CIXM-FM
- Whitecourt, Alberta; Canada;
- Frequency: 105.3 MHz
- Branding: XM 105 FM

Programming
- Format: Country
- Affiliations: Whitecourt Wolverines

Ownership
- Owner: Jim Pattison Group

History
- First air date: September 18, 2006

Technical information
- Class: C
- ERP: 42,300 watts (42.3 kW)
- HAAT: 377 metres (1,237 ft)
- Transmitter coordinates: 54°01′59″N 115°42′58″W﻿ / ﻿54.0331°N 115.716°W

Links
- Website: www.xm105fm.com

= CIXM-FM =

Radio station in Whitecourt, Alberta

CIXM-FM is a Canadian radio station that broadcasts a country music format at 105.3 FM in Whitecourt, Alberta.

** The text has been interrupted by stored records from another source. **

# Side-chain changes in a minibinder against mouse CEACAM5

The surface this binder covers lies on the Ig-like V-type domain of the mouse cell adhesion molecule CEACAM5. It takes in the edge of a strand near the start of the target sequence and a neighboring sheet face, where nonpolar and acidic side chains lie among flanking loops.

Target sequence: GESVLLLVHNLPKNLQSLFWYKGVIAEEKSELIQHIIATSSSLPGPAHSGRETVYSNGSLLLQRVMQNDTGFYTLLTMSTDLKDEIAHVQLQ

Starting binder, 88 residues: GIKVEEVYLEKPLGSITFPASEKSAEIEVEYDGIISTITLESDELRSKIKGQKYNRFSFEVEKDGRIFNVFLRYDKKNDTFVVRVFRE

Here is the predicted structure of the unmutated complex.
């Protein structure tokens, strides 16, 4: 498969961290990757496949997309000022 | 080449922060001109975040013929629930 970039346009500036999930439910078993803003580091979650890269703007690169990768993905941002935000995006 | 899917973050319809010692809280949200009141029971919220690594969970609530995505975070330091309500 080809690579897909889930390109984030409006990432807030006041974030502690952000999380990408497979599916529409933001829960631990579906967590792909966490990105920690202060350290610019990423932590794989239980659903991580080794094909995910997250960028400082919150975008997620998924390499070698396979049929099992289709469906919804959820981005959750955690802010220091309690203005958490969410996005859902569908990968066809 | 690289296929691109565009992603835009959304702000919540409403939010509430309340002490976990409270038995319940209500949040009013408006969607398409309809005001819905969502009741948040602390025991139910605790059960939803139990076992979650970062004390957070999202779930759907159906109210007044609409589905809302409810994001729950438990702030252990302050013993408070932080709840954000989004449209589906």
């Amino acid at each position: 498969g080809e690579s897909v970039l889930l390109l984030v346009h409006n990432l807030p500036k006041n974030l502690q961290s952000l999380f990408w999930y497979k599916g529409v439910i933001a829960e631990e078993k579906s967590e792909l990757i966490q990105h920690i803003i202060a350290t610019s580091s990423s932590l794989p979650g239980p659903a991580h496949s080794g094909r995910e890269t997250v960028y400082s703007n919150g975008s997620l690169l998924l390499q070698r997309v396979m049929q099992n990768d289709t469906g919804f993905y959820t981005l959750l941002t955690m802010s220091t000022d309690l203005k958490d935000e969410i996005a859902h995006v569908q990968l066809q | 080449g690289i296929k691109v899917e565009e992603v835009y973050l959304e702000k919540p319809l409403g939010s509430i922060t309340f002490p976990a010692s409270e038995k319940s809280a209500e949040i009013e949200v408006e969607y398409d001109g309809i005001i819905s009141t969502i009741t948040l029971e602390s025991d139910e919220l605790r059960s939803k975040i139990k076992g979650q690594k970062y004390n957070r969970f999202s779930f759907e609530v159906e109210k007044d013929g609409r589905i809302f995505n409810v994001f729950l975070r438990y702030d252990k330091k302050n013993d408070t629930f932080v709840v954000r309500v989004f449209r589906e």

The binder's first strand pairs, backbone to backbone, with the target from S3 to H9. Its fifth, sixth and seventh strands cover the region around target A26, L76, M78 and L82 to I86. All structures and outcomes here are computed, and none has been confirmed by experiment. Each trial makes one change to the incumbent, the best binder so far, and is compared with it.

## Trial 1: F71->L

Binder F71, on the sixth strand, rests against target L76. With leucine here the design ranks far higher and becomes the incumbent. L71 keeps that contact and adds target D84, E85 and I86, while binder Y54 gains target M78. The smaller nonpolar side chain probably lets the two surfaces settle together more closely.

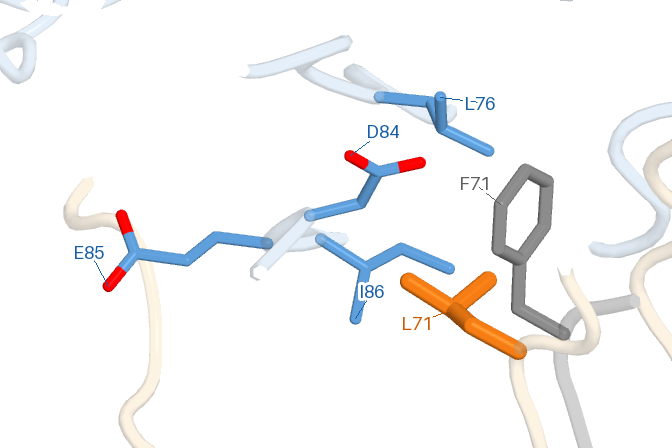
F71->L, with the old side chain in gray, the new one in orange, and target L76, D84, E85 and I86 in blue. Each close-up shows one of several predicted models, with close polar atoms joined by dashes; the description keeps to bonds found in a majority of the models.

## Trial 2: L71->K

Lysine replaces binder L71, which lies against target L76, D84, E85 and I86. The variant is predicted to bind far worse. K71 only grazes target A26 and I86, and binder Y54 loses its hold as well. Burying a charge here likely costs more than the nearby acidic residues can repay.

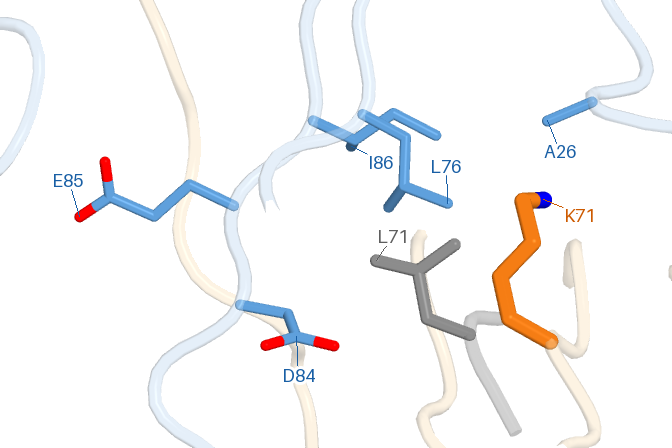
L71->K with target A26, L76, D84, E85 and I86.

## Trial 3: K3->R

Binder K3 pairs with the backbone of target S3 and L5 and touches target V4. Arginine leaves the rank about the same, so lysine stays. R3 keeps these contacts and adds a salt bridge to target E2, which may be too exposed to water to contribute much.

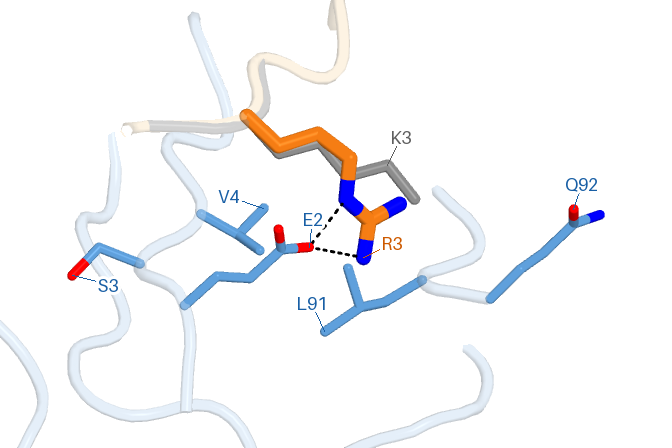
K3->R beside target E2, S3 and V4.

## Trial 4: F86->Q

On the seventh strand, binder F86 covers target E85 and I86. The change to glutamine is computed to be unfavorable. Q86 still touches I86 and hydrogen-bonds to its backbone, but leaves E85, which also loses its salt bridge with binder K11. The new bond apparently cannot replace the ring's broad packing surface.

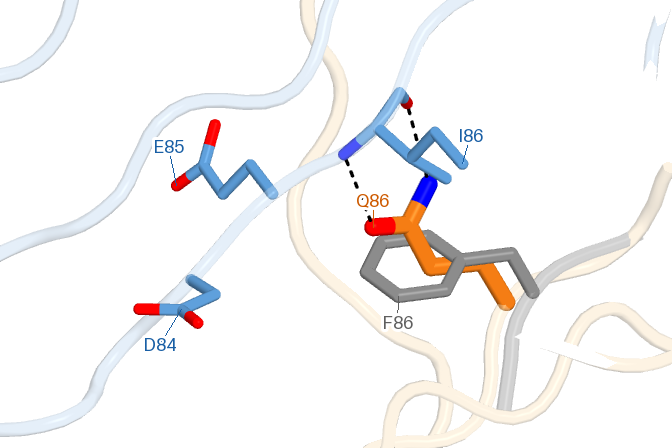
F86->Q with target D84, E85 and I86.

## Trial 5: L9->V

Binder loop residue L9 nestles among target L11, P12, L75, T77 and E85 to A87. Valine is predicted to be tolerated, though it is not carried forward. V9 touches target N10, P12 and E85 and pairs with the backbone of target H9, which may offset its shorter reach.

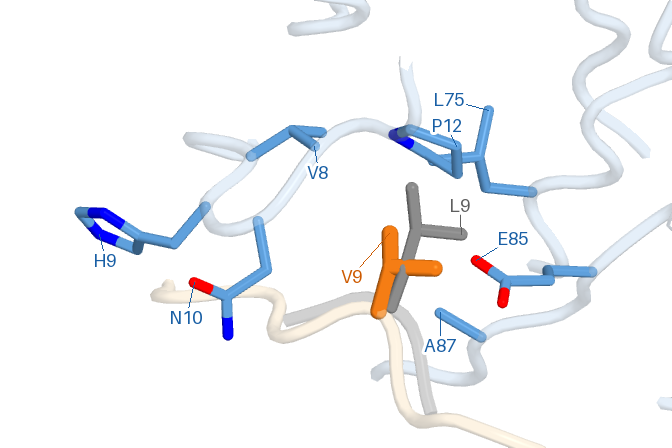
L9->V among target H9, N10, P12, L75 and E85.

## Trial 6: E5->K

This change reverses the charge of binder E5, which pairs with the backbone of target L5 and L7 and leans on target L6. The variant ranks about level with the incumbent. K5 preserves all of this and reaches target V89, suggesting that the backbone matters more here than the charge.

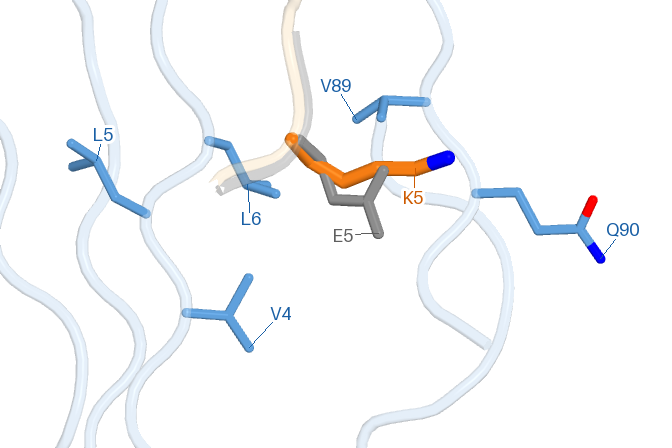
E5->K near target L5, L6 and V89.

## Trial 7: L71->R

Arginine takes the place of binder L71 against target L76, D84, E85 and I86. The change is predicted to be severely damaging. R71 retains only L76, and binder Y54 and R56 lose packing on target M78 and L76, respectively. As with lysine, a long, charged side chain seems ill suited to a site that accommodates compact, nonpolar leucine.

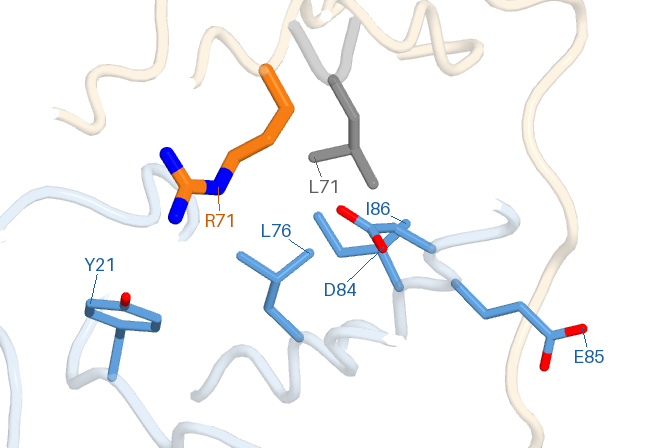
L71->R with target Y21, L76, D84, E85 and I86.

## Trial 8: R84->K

The station was founded and formerly owned by Edward and Remi Tardif.

CIXM was granted a license by the Canadian Radio-television and Telecommunications Commission in 2005, and signed on the air on September 18, 2006.

The station is the host broadcaster for the AJHL's Whitecourt Wolverines, airing every game on air and online.

On August 20, 2018, the Jim Pattison Group announced its intent to acquire Fabmar Communications pending CRTC approval.